年龄大了,瞌睡就少了,晚上看看电视,睡觉前总要看看朋友圈,只听到“咕咚”一声,石榴花文艺上就出现了一个红点,点开一看,《关中刀客孙景致》出炉了。我想,刘磊老师刚刚把这文章推出来,肯定还未睡,就感谢了刘老师,就问他:“你怎么总是在深夜工作?”他回答说:“娃小,等娃休息了才编辑。”我犯了嘀咕,我想,刘老师孩子这会至少也上了高中大学了吧,怎么工作起来还要等孩子睡了?
同事庞兴晟老师的一首诗在“穆寨记事”上发表,我数落他:“你简直是舍近求远,放着近处的石榴花你不投,偏偏要跑去投奔穆柯寨,你是为了杠腿?还是穆桂英还在穆柯寨?”他说:“我真不知道石榴花,我是误打误撞的,石榴花是谁弄的?”
“听老孙说是咱教育局的刘磊么!”
我就对他介绍了“石榴花文艺”这个平台,我拉他投奔石榴花。过了大约两周,他对我说:“我打听了,“石榴花文艺”平台的法人是临潼中学的刘欢欢老师,不是刘磊。”我问:“你何以知之?”他回答说:“我女儿也在临潼中学,和女儿交谈中无意间知道的。”这还能有错?我不得不信。哎呀!这老孙呀,他“包户”了,还差点让我“包户”?差点让我闹出笑话,见了他,我非得憤怒声讨他不行!
隔了几天,晚上9点多钟,我在微信上对刘老师说,我还有一篇文章《为了父亲的生命》,也在我空间放着,文字我已经校对过了,你有时间看看。
不一会,她就发来信息,说:“杜老师,你的文章很优秀,我很受感动。

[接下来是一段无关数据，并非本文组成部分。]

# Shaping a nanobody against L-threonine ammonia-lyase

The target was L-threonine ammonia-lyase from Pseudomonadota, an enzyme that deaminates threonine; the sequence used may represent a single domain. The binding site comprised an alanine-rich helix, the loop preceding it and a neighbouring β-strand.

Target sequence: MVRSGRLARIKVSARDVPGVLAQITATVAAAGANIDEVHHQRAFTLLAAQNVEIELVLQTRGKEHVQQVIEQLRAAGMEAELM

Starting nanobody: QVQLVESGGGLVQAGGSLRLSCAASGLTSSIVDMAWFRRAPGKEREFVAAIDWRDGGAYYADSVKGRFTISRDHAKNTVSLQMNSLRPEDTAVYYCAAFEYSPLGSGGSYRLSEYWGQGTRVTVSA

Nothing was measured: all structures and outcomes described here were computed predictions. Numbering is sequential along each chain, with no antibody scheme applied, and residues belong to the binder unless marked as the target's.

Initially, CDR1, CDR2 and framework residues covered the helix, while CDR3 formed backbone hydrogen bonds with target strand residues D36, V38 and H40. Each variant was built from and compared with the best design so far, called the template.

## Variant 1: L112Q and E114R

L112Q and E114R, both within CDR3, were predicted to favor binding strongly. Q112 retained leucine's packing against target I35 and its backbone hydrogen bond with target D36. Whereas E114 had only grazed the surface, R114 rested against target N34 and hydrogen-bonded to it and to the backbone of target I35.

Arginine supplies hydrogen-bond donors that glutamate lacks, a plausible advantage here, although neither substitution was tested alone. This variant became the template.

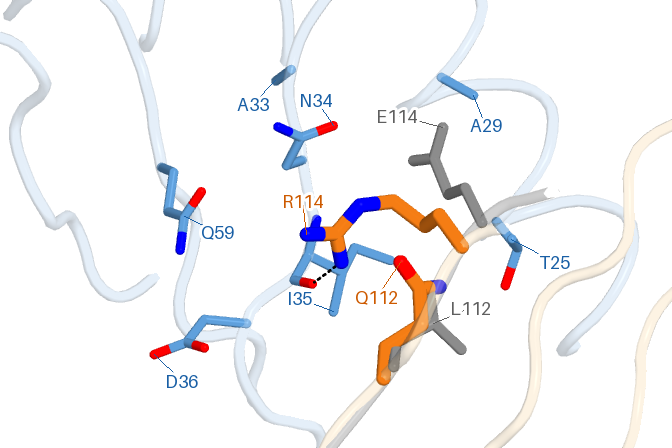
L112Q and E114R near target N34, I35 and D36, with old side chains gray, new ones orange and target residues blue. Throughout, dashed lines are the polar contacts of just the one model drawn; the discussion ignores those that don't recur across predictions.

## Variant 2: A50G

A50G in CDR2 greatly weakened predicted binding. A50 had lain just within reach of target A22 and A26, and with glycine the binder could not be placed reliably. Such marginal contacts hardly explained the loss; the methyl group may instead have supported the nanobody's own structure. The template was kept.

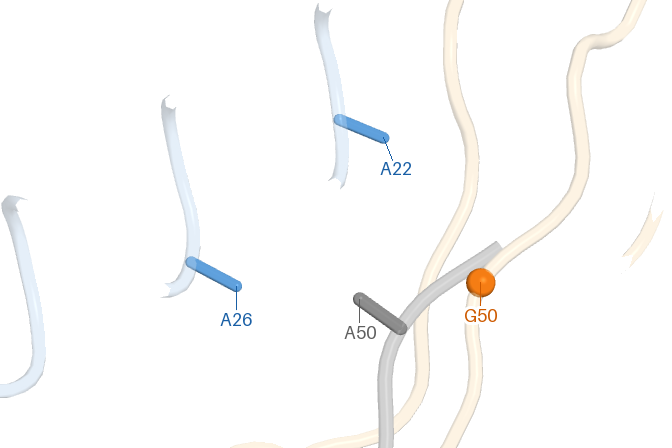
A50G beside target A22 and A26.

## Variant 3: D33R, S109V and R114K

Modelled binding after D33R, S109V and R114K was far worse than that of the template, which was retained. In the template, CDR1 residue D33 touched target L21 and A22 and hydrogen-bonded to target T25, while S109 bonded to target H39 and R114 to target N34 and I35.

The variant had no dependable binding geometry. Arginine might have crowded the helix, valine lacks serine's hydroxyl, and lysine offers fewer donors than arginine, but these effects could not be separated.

我尽快安排。”能得到刘老师这样的赞誉,我还真是没想到。
后来接二连三就有《祭父》、《追梦》、《童年琐忆》(系列)、《访兰》等开在了“石榴花”枝丫上。
2018年12月17日18点,我通过微信对刘老师说:“我做了一篇访问记《访“兰”》,你看看,图片我都全部配好了。”随即以文件的形式发给了她。当即没有啥反应,也可能她当时并不在线。到了19点,她给我回复了三个大拇指。
随后庞兴晟老师、马亚娟老师、姚雅静老师、郭明霞老师、睢玲老师也都相继入伙,成了石榴花的得力撰稿人。
庞兴晟老师凭着《一篇尘封三十八年的日记》《终于端上了铁饭碗》,跳了农门;马亚娟老师冬季在《土炕》吃《搅团》,煎活得很;郭明霞老师《纵横戈壁大漠》,《马嘶驼鸣越昆仑》,气势浑雄;姚雅静老师的《说说教育孩子这件事》阐明教育孩子三大点,这些文章先后也登上了石榴花文艺的平台。正如石榴花2018年的总结中所说的那样,“杜浩荡老师带来了骊山中学文学军团,让“石榴花”开不断蔓延。”说得有点大了,骊山中学进石榴花的人,不就是六、七个人来,五六条枪嘛!哪里能称得上一个“军团”?
正是这朵石榴花,把一些爱好写作的人聚拢在了一块,给大家的交流、提高提供了一个很好的平台。
我们非常期望石榴花有我们这一群人的整枝、施肥和浇灌,她定会开遍临潼全城,开遍骊山北麓,成为燎原之势,映红临潼的天空,辐射到毗邻地区,引来更多的爱花、护花人。